Information given:
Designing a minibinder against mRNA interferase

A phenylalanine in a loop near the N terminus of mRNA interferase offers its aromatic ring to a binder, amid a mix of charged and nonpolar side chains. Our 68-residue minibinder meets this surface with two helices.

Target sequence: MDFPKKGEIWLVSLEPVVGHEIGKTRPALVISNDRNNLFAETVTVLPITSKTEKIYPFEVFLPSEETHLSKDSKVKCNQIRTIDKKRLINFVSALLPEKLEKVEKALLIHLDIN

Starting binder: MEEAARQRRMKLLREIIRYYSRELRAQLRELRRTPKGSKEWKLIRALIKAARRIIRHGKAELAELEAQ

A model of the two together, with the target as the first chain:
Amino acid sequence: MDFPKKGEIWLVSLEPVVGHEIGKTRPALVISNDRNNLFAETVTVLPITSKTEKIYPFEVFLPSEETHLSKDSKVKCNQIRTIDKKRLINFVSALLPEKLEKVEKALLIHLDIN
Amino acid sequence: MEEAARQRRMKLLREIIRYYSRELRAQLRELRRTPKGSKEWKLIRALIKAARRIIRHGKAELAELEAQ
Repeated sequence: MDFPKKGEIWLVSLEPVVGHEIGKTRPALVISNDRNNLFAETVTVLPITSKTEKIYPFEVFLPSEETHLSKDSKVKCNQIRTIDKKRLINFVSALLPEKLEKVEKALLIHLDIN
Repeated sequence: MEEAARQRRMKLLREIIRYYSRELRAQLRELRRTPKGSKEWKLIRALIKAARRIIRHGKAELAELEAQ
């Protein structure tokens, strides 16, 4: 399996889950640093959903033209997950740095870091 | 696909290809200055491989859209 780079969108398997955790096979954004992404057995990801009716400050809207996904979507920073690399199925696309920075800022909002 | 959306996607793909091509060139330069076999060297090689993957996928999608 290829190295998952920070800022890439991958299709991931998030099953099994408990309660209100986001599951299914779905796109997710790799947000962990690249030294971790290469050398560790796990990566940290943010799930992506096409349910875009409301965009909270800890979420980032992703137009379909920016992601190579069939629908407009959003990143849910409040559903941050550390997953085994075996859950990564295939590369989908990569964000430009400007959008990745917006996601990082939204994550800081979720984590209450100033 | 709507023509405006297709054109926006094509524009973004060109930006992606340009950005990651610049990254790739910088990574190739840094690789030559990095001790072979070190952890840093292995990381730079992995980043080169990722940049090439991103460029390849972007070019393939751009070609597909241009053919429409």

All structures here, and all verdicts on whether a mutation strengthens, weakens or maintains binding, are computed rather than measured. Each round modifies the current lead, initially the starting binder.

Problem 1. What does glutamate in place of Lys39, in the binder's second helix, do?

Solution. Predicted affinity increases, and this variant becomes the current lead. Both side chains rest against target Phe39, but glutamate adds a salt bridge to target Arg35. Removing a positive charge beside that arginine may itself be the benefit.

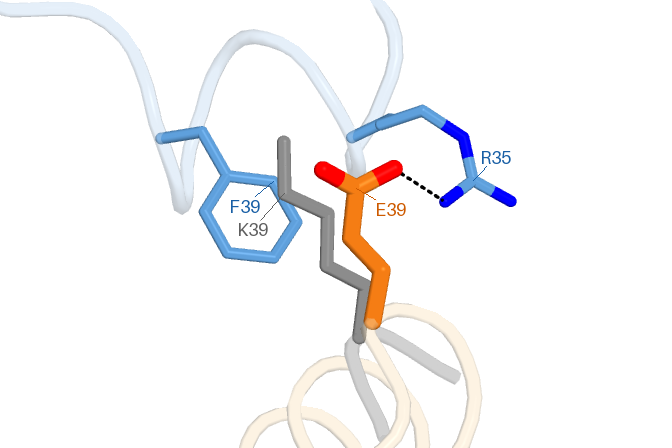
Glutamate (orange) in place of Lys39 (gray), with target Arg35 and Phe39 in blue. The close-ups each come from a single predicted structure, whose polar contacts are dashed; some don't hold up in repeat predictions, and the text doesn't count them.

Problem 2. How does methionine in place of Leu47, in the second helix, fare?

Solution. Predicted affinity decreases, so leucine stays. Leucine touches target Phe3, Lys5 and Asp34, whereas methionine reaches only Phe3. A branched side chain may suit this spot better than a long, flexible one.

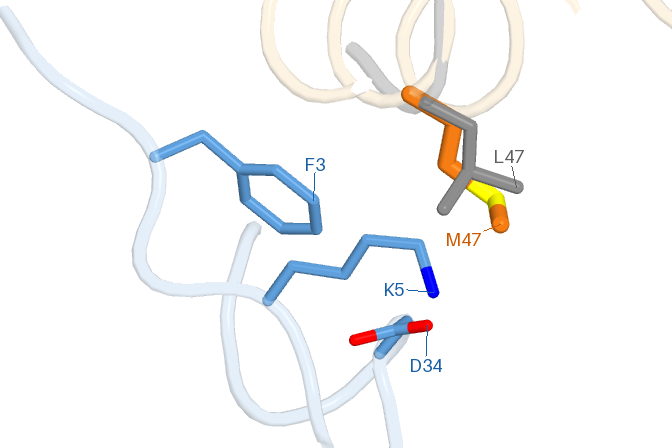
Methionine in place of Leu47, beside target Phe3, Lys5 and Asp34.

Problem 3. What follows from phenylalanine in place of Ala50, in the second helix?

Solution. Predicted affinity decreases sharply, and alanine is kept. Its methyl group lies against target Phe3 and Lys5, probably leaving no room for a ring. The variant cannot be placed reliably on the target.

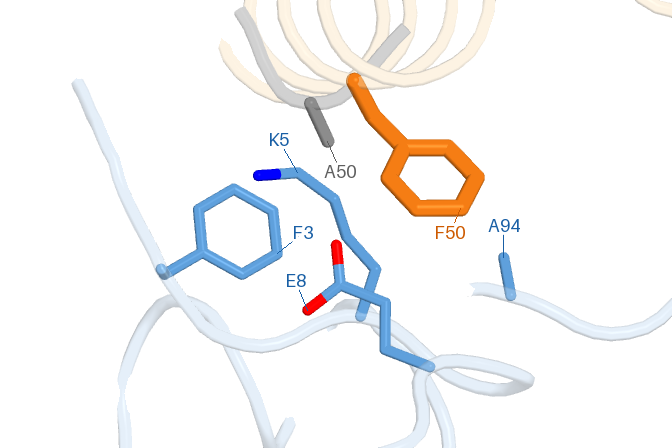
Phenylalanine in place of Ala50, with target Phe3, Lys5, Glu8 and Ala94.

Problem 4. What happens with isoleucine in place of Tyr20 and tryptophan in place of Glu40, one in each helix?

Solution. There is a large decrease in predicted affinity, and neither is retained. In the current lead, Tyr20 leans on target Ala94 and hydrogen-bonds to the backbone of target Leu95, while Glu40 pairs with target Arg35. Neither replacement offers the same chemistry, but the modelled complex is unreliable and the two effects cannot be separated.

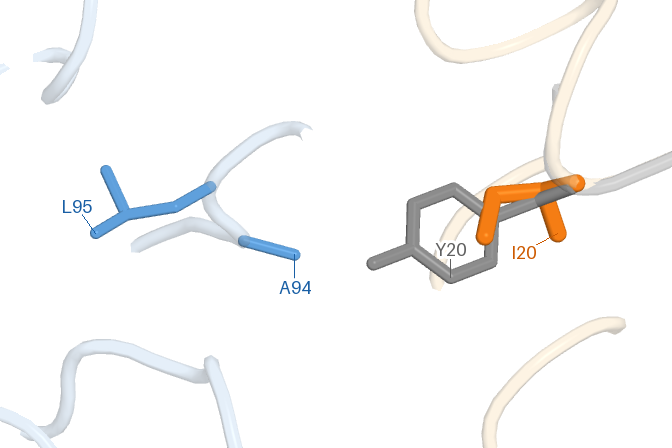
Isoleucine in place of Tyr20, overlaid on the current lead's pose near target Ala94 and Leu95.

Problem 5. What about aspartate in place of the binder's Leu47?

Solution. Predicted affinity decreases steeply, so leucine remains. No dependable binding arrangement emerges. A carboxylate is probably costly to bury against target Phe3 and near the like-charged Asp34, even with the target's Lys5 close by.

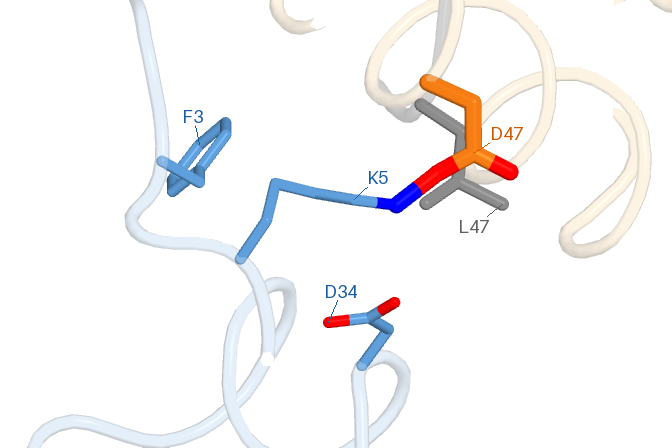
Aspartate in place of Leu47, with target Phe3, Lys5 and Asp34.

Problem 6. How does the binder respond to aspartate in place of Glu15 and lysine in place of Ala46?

What is being asked: Nothing but an exact copy of the data above, minus its pictures, should appear in the response.

Reply to the task:
Designing a minibinder against mRNA interferase

A phenylalanine in a loop near the N terminus of mRNA interferase offers its aromatic ring to a binder, amid a mix of charged and nonpolar side chains. Our 68-residue minibinder meets this surface with two helices.

Target sequence: MDFPKKGEIWLVSLEPVVGHEIGKTRPALVISNDRNNLFAETVTVLPITSKTEKIYPFEVFLPSEETHLSKDSKVKCNQIRTIDKKRLINFVSALLPEKLEKVEKALLIHLDIN

Starting binder: MEEAARQRRMKLLREIIRYYSRELRAQLRELRRTPKGSKEWKLIRALIKAARRIIRHGKAELAELEAQ

A model of the two together, with the target as the first chain:
Amino acid sequence: MDFPKKGEIWLVSLEPVVGHEIGKTRPALVISNDRNNLFAETVTVLPITSKTEKIYPFEVFLPSEETHLSKDSKVKCNQIRTIDKKRLINFVSALLPEKLEKVEKALLIHLDIN
Amino acid sequence: MEEAARQRRMKLLREIIRYYSRELRAQLRELRRTPKGSKEWKLIRALIKAARRIIRHGKAELAELEAQ
Repeated sequence: MDFPKKGEIWLVSLEPVVGHEIGKTRPALVISNDRNNLFAETVTVLPITSKTEKIYPFEVFLPSEETHLSKDSKVKCNQIRTIDKKRLINFVSALLPEKLEKVEKALLIHLDIN
Repeated sequence: MEEAARQRRMKLLREIIRYYSRELRAQLRELRRTPKGSKEWKLIRALIKAARRIIRHGKAELAELEAQ
């Protein structure tokens, strides 16, 4: 399996889950640093959903033209997950740095870091 | 696909290809200055491989859209 780079969108398997955790096979954004992404057995990801009716400050809207996904979507920073690399199925696309920075800022909002 | 959306996607793909091509060139330069076999060297090689993957996928999608 290829190295998952920070800022890439991958299709991931998030099953099994408990309660209100986001599951299914779905796109997710790799947000962990690249030294971790290469050398560790796990990566940290943010799930992506096409349910875009409301965009909270800890979420980032992703137009379909920016992601190579069939629908407009959003990143849910409040559903941050550390997953085994075996859950990564295939590369989908990569964000430009400007959008990745917006996601990082939204994550800081979720984590209450100033 | 709507023509405006297709054109926006094509524009973004060109930006992606340009950005990651610049990254790739910088990574190739840094690789030559990095001790072979070190952890840093292995990381730079992995980043080169990722940049090439991103460029390849972007070019393939751009070609597909241009053919429409």

All structures here, and all verdicts on whether a mutation strengthens, weakens or maintains binding, are computed rather than measured. Each round modifies the current lead, initially the starting binder.

Problem 1. What does glutamate in place of Lys39, in the binder's second helix, do?

Solution. Predicted affinity increases, and this variant becomes the current lead. Both side chains rest against target Phe39, but glutamate adds a salt bridge to target Arg35. Removing a positive charge beside that arginine may itself be the benefit.

Glutamate (orange) in place of Lys39 (gray), with target Arg35 and Phe39 in blue. The close-ups each come from a single predicted structure, whose polar contacts are dashed; some don't hold up in repeat predictions, and the text doesn't count them.

Problem 2. How does methionine in place of Leu47, in the second helix, fare?

Solution. Predicted affinity decreases, so leucine stays. Leucine touches target Phe3, Lys5 and Asp34, whereas methionine reaches only Phe3. A branched side chain may suit this spot better than a long, flexible one.

Methionine in place of Leu47, beside target Phe3, Lys5 and Asp34.

Problem 3. What follows from phenylalanine in place of Ala50, in the second helix?

Solution. Predicted affinity decreases sharply, and alanine is kept. Its methyl group lies against target Phe3 and Lys5, probably leaving no room for a ring. The variant cannot be placed reliably on the target.

Phenylalanine in place of Ala50, with target Phe3, Lys5, Glu8 and Ala94.

Problem 4. What happens with isoleucine in place of Tyr20 and tryptophan in place of Glu40, one in each helix?

Solution. There is a large decrease in predicted affinity, and neither is retained. In the current lead, Tyr20 leans on target Ala94 and hydrogen-bonds to the backbone of target Leu95, while Glu40 pairs with target Arg35. Neither replacement offers the same chemistry, but the modelled complex is unreliable and the two effects cannot be separated.

Isoleucine in place of Tyr20, overlaid on the current lead's pose near target Ala94 and Leu95.

Problem 5. What about aspartate in place of the binder's Leu47?

Solution. Predicted affinity decreases steeply, so leucine remains. No dependable binding arrangement emerges. A carboxylate is probably costly to bury against target Phe3 and near the like-charged Asp34, even with the target's Lys5 close by.

Aspartate in place of Leu47, with target Phe3, Lys5 and Asp34.

Problem 6. How does the binder respond to aspartate in place of Glu15 and lysine in place of Ala46?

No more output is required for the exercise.